* ACTION ITEM: Set down all of the entries below word for word, with the pictures left out.

───── INPUT MATERIAL ─────

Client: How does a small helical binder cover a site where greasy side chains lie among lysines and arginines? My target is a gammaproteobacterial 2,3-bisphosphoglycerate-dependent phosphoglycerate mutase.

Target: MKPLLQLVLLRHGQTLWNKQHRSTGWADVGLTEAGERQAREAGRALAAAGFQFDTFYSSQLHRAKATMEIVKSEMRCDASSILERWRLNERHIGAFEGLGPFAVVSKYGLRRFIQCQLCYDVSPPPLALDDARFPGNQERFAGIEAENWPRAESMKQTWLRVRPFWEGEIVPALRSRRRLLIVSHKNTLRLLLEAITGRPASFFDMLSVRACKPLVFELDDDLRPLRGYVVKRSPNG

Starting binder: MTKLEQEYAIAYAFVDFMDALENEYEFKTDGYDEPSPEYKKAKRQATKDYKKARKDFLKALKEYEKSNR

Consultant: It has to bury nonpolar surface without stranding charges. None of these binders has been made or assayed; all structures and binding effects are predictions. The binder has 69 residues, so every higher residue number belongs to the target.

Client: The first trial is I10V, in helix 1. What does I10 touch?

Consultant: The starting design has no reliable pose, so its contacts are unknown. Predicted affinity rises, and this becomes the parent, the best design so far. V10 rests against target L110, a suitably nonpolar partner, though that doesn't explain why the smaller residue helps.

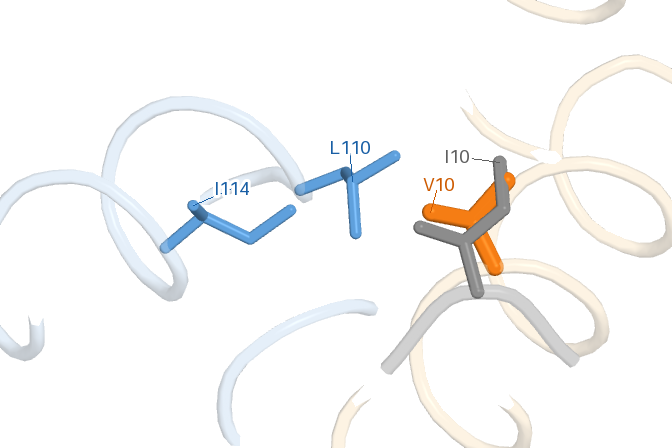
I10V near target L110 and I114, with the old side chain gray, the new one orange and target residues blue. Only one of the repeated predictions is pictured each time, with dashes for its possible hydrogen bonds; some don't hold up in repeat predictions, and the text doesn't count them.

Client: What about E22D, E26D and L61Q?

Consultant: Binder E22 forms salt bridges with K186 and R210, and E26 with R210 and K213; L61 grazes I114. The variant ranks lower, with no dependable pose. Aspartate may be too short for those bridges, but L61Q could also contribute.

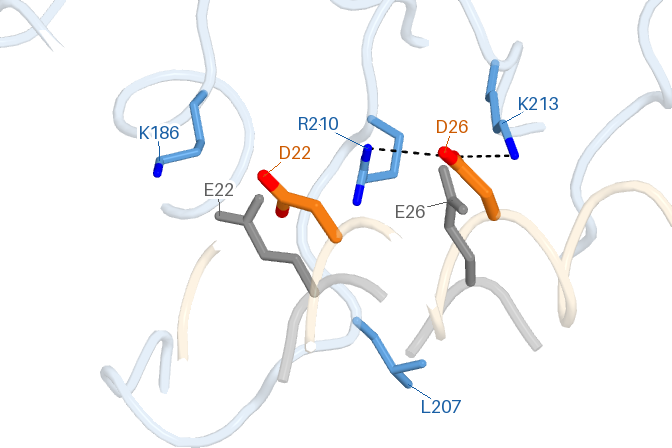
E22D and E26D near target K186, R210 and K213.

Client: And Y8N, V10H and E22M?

─────

* YOUR SOLUTION:
Client: How does a small helical binder cover a site where greasy side chains lie among lysines and arginines? My target is a gammaproteobacterial 2,3-bisphosphoglycerate-dependent phosphoglycerate mutase.

Target: MKPLLQLVLLRHGQTLWNKQHRSTGWADVGLTEAGERQAREAGRALAAAGFQFDTFYSSQLHRAKATMEIVKSEMRCDASSILERWRLNERHIGAFEGLGPFAVVSKYGLRRFIQCQLCYDVSPPPLALDDARFPGNQERFAGIEAENWPRAESMKQTWLRVRPFWEGEIVPALRSRRRLLIVSHKNTLRLLLEAITGRPASFFDMLSVRACKPLVFELDDDLRPLRGYVVKRSPNG

Starting binder: MTKLEQEYAIAYAFVDFMDALENEYEFKTDGYDEPSPEYKKAKRQATKDYKKARKDFLKALKEYEKSNR

Consultant: It has to bury nonpolar surface without stranding charges. None of these binders has been made or assayed; all structures and binding effects are predictions. The binder has 69 residues, so every higher residue number belongs to the target.

Client: The first trial is I10V, in helix 1. What does I10 touch?

Consultant: The starting design has no reliable pose, so its contacts are unknown. Predicted affinity rises, and this becomes the parent, the best design so far. V10 rests against target L110, a suitably nonpolar partner, though that doesn't explain why the smaller residue helps.

I10V near target L110 and I114, with the old side chain gray, the new one orange and target residues blue. Only one of the repeated predictions is pictured each time, with dashes for its possible hydrogen bonds; some don't hold up in repeat predictions, and the text doesn't count them.

Client: What about E22D, E26D and L61Q?

Consultant: Binder E22 forms salt bridges with K186 and R210, and E26 with R210 and K213; L61 grazes I114. The variant ranks lower, with no dependable pose. Aspartate may be too short for those bridges, but L61Q could also contribute.

E22D and E26D near target K186, R210 and K213.

Client: And Y8N, V10H and E22M?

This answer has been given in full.